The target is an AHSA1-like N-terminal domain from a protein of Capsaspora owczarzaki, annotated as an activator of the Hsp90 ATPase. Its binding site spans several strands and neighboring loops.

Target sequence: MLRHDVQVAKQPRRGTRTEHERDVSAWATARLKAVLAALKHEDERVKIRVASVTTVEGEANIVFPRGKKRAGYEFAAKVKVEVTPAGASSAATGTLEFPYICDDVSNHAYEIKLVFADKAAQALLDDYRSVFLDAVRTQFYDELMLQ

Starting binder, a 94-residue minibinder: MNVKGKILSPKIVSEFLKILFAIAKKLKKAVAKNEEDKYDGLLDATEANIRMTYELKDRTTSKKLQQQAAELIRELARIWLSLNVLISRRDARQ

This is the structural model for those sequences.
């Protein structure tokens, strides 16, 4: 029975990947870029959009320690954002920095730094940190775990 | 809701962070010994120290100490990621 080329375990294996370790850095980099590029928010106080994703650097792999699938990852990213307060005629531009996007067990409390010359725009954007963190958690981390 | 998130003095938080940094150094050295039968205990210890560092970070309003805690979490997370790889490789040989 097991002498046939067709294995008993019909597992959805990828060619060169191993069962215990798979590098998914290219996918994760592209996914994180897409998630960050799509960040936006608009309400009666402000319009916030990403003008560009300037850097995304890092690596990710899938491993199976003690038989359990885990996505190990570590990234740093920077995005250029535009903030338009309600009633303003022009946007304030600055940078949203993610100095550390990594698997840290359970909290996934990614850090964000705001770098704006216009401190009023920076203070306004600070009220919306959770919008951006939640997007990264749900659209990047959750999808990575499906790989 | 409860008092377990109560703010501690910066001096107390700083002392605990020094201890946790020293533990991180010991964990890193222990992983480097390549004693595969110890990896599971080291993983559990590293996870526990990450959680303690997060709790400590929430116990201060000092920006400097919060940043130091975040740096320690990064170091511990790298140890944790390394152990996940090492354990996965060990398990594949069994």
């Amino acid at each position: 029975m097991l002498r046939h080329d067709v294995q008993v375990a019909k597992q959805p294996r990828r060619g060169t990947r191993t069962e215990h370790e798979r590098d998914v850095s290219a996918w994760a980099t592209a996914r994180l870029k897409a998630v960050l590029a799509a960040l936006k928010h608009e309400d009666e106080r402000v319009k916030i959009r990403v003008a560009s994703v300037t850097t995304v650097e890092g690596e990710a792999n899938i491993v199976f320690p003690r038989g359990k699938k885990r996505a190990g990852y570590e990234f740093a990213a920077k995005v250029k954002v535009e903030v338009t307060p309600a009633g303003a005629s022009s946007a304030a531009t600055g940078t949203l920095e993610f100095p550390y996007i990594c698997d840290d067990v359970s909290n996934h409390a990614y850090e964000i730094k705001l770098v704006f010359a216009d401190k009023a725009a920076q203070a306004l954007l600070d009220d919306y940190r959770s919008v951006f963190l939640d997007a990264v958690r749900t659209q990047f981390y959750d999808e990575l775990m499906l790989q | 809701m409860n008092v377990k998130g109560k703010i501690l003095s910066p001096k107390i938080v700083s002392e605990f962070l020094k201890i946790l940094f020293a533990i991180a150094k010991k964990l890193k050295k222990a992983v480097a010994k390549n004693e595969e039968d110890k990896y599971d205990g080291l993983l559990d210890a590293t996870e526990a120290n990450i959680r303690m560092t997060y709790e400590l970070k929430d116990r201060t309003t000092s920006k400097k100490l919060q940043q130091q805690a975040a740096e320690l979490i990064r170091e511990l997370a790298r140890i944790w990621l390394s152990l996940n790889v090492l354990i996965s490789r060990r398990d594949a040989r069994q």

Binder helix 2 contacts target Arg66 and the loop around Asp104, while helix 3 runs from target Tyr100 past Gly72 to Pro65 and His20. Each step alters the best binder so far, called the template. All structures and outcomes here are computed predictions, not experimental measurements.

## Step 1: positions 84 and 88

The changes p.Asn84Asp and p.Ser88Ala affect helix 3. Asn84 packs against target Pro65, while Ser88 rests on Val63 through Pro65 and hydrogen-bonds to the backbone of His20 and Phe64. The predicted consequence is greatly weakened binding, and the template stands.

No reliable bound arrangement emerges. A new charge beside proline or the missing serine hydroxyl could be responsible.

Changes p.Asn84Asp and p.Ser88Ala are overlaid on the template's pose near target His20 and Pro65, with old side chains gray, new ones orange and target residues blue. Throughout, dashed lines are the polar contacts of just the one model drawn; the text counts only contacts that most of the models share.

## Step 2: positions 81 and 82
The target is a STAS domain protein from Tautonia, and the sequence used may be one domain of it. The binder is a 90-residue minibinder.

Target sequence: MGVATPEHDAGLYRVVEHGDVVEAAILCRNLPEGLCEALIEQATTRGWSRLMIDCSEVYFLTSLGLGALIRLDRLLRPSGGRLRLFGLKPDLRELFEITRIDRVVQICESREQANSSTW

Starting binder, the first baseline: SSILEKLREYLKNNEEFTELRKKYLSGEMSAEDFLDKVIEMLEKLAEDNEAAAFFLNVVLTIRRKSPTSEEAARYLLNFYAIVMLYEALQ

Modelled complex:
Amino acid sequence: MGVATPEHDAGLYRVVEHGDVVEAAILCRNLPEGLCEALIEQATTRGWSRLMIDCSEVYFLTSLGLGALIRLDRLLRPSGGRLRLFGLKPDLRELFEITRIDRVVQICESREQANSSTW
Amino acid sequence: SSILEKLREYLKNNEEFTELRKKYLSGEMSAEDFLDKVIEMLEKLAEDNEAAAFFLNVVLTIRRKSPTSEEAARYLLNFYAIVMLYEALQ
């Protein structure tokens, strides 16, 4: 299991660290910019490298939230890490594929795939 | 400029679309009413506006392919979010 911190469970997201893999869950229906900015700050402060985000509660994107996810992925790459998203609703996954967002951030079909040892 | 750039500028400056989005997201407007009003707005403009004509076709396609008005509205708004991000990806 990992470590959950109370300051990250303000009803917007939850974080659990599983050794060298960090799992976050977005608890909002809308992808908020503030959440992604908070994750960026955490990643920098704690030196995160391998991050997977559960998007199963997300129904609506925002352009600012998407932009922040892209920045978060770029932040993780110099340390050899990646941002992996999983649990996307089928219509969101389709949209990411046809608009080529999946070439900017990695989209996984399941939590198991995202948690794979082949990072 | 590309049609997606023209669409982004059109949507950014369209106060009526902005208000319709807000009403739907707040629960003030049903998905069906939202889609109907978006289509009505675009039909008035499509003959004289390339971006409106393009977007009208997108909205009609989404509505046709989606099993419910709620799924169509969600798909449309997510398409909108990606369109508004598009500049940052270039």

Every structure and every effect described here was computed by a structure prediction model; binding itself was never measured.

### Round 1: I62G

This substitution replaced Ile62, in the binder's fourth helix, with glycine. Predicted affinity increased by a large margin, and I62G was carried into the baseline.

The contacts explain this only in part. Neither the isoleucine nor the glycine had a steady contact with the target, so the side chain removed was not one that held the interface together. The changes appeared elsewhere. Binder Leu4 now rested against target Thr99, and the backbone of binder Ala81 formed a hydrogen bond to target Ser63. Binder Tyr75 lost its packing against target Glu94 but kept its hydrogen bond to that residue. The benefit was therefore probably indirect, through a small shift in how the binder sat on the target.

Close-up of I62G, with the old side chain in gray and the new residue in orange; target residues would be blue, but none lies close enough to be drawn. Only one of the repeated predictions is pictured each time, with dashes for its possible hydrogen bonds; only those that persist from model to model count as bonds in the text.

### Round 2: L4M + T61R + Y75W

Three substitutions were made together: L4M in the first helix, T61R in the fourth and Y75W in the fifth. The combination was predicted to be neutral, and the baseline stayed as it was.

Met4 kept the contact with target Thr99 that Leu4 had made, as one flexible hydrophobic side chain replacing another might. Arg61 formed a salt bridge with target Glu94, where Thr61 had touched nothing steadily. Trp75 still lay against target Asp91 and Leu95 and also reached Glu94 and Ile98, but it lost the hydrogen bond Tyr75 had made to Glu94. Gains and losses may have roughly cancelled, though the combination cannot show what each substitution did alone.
----
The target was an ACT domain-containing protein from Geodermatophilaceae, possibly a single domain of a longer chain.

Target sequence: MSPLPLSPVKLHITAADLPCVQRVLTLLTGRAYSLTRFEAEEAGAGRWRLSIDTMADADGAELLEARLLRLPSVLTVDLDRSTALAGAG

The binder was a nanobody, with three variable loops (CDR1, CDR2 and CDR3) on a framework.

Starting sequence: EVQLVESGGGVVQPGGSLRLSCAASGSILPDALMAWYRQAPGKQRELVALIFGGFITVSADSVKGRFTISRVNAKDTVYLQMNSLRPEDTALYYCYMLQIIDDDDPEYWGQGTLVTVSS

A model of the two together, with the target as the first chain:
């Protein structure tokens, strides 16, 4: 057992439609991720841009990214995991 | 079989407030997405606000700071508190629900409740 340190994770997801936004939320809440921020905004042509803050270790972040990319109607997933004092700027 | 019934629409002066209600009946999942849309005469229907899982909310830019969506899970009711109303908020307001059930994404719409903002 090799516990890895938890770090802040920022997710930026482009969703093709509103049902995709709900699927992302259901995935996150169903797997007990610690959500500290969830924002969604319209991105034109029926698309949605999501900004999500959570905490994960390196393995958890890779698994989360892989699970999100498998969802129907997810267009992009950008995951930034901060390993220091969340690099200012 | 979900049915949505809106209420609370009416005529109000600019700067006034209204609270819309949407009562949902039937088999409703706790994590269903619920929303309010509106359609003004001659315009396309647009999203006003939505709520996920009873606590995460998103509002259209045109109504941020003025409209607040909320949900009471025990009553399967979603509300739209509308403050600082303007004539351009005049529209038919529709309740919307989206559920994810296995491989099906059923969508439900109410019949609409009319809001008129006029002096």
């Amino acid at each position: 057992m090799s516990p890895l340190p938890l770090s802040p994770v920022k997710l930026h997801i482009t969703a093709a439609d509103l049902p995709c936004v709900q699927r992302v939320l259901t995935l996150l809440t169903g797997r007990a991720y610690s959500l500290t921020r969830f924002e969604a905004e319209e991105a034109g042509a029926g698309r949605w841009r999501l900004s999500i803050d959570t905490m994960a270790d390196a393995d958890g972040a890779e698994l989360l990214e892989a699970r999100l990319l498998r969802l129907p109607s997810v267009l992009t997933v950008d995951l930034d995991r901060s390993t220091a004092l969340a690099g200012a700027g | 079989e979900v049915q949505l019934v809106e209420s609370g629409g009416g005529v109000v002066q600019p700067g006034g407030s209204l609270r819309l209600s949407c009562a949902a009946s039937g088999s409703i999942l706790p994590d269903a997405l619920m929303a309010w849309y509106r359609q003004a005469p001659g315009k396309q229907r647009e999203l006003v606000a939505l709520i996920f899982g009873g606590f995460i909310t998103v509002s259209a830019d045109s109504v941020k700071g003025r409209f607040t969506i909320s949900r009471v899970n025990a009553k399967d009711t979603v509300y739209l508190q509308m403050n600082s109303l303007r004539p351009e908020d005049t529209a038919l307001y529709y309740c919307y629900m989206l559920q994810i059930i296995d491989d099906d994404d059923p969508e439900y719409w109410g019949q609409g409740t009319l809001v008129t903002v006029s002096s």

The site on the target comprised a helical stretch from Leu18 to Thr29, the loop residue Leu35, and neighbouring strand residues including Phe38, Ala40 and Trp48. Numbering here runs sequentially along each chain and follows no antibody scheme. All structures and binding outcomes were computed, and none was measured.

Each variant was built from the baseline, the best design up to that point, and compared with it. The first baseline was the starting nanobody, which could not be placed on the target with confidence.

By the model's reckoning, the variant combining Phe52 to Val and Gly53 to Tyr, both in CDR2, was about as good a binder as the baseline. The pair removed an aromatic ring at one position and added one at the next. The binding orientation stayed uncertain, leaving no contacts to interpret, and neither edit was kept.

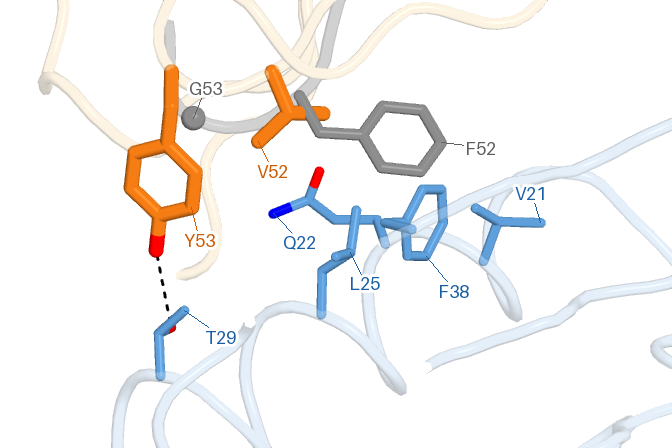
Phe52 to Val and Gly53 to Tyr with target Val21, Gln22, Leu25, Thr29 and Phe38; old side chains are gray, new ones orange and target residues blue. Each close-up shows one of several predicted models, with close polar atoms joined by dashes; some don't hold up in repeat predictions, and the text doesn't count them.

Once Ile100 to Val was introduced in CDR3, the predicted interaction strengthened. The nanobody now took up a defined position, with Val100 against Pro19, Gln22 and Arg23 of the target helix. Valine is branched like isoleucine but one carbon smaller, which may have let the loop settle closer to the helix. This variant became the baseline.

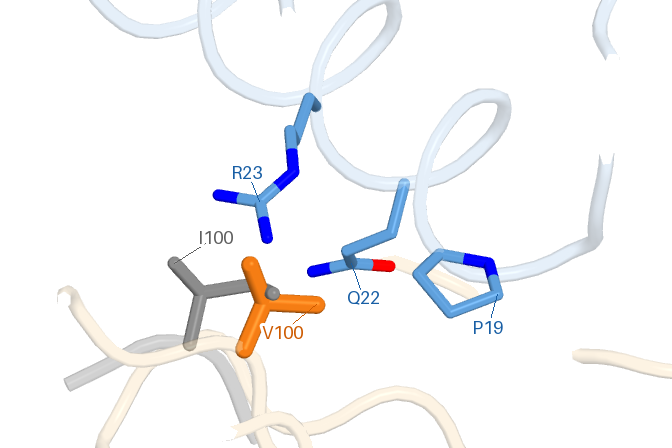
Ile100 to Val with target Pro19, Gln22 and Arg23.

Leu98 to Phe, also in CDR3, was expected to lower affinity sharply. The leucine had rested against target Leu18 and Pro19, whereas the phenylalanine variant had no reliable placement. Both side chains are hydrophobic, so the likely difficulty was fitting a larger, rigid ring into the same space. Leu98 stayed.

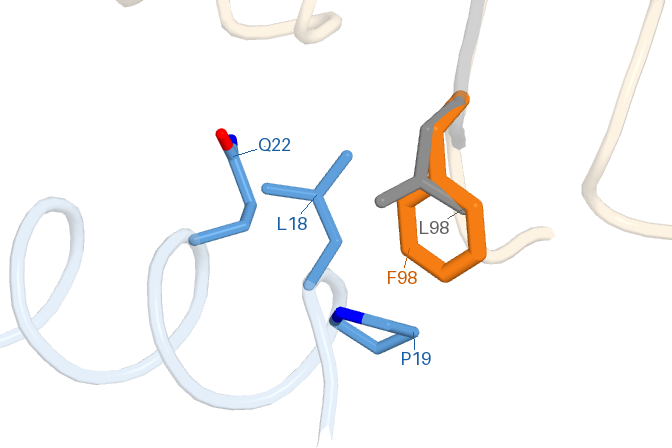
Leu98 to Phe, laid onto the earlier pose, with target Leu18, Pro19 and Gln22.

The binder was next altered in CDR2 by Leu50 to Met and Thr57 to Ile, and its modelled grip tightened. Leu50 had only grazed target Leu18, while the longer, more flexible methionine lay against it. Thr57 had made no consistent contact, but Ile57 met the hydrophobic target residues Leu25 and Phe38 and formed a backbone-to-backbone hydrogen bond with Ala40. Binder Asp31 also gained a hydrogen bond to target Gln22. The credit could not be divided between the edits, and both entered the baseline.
----
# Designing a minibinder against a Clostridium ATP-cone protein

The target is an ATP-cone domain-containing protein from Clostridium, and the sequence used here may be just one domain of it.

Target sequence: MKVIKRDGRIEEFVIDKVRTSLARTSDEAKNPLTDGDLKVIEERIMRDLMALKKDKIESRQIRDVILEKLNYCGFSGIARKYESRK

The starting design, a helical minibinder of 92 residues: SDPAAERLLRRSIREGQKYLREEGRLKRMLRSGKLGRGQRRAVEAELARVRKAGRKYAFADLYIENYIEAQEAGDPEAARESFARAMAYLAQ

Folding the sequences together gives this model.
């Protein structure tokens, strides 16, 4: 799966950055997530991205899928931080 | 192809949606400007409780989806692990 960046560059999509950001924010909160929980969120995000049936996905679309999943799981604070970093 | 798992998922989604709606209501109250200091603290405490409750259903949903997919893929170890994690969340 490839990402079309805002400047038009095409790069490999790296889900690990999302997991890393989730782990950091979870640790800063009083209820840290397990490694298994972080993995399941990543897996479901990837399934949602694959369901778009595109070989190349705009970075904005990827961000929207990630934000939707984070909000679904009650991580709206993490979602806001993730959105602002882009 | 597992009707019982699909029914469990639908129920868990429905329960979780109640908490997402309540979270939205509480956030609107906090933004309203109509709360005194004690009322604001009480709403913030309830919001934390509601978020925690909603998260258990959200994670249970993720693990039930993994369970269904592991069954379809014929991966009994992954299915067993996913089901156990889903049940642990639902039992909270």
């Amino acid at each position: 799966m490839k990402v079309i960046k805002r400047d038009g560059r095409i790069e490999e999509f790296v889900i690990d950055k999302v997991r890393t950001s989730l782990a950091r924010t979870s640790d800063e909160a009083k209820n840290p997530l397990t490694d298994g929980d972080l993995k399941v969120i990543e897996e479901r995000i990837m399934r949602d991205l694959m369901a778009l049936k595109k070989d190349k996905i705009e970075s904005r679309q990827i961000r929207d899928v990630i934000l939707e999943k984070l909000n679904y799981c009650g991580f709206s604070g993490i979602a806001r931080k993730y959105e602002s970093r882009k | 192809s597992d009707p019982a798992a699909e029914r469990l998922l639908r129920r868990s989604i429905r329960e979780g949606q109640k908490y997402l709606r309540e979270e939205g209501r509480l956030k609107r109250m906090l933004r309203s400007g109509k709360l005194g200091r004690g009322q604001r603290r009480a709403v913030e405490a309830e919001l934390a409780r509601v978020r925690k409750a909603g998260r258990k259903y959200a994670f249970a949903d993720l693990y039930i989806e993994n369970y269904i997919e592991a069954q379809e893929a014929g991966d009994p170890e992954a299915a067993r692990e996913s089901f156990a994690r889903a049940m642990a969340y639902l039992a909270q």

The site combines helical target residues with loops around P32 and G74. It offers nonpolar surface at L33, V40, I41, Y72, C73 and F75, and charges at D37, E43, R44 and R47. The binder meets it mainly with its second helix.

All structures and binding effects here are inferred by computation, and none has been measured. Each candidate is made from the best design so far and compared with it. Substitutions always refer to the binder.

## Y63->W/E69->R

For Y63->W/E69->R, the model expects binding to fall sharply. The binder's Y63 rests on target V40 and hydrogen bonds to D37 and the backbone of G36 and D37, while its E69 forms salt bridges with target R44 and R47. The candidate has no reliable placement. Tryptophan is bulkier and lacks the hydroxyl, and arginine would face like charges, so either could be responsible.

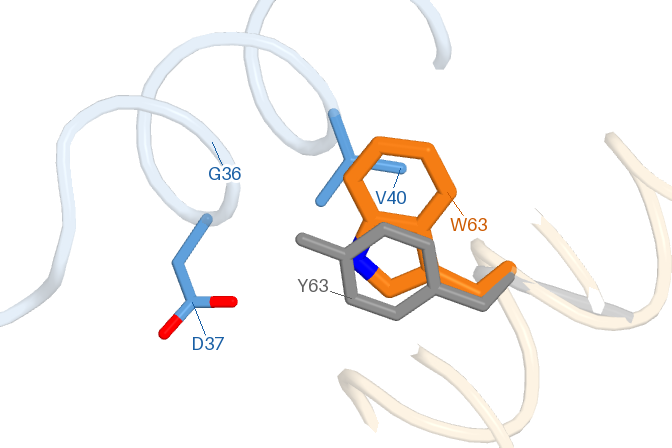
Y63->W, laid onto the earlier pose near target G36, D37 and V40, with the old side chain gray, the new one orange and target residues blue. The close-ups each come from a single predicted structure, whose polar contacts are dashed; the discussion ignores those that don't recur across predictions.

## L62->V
----
WHAT THE TASK REQUIRES: Could you write out exactly the lines of the data above that run from the one holding "Ile100 to Val with" to the one holding "Leu98 to Phe, laid", with both ends in and all pictures out?

ANSWER FOR THIS EXERCISE:
Ile100 to Val with target Pro19, Gln22 and Arg23.

Leu98 to Phe, also in CDR3, was expected to lower affinity sharply. The leucine had rested against target Leu18 and Pro19, whereas the phenylalanine variant had no reliable placement. Both side chains are hydrophobic, so the likely difficulty was fitting a larger, rigid ring into the same space. Leu98 stayed.

Leu98 to Phe, laid onto the earlier pose, with target Leu18, Pro19 and Gln22.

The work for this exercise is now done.